▸ Problem requirements
This exercise calls for copying every line below that holds the word "drawn".
=====
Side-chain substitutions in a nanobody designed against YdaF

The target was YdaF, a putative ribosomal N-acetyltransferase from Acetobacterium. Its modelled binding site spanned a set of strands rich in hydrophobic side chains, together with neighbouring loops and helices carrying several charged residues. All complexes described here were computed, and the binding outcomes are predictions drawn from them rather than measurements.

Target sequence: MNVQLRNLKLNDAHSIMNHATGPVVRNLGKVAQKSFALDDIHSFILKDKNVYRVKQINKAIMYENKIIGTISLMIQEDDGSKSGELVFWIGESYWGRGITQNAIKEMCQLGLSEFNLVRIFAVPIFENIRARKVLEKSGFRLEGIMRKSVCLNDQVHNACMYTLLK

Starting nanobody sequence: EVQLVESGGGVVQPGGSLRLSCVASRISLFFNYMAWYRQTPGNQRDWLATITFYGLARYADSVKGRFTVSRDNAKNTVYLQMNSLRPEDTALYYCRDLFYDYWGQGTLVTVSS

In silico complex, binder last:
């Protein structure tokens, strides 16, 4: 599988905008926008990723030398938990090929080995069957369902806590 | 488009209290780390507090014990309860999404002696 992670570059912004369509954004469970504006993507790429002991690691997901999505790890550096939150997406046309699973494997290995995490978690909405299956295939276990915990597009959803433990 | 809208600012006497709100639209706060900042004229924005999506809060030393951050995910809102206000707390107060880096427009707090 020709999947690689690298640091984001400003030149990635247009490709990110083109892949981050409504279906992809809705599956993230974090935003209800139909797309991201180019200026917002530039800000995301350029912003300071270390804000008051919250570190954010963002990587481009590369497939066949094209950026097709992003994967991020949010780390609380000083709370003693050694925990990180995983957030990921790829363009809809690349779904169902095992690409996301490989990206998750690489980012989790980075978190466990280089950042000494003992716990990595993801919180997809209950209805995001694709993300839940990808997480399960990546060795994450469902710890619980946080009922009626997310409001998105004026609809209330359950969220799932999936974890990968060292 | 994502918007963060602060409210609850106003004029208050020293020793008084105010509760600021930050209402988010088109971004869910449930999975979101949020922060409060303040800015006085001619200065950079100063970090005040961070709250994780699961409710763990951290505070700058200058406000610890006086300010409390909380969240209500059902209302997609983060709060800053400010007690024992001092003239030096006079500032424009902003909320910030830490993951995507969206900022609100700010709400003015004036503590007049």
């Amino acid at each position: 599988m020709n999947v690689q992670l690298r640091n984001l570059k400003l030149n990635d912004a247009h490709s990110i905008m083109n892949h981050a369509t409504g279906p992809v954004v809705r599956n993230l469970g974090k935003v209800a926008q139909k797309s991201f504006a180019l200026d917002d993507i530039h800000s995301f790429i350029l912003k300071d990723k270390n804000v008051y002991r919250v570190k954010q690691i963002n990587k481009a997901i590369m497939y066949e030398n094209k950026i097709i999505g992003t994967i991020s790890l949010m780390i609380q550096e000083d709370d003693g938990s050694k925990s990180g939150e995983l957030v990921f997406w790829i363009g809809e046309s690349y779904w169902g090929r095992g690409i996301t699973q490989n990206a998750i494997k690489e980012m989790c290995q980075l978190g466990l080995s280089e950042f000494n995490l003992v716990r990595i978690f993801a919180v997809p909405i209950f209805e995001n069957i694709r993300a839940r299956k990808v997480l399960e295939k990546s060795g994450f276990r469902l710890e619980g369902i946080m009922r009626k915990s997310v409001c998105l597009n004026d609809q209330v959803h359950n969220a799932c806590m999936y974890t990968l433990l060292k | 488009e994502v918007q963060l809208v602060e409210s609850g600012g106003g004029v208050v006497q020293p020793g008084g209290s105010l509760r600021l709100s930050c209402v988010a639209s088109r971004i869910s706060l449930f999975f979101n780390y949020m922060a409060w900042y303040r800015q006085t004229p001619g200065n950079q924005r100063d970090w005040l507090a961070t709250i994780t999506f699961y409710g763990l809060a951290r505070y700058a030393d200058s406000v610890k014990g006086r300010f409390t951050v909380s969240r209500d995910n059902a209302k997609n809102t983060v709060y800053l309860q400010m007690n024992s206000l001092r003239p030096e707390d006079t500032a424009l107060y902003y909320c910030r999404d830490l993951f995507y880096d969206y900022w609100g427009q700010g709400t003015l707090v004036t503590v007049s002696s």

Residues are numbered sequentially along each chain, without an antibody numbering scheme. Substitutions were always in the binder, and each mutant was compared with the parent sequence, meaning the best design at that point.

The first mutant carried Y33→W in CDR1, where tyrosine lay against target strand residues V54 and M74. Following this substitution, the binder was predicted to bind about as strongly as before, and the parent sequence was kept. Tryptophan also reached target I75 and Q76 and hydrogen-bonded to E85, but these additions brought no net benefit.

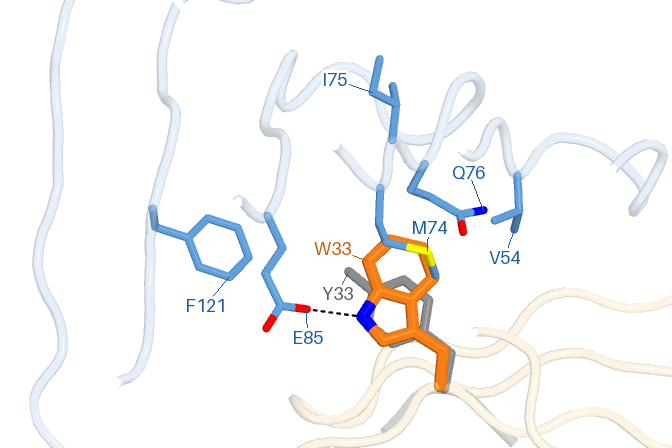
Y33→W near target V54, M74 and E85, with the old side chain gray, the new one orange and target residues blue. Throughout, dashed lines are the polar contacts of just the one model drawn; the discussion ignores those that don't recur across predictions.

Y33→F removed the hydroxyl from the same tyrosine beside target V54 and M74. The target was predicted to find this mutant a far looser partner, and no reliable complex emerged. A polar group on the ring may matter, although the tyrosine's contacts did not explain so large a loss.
=====
▸ Finished task
The target was YdaF, a putative ribosomal N-acetyltransferase from Acetobacterium. Its modelled binding site spanned a set of strands rich in hydrophobic side chains, together with neighbouring loops and helices carrying several charged residues. All complexes described here were computed, and the binding outcomes are predictions drawn from them rather than measurements.
Y33→W near target V54, M74 and E85, with the old side chain gray, the new one orange and target residues blue. Throughout, dashed lines are the polar contacts of just the one model drawn; the discussion ignores those that don't recur across predictions.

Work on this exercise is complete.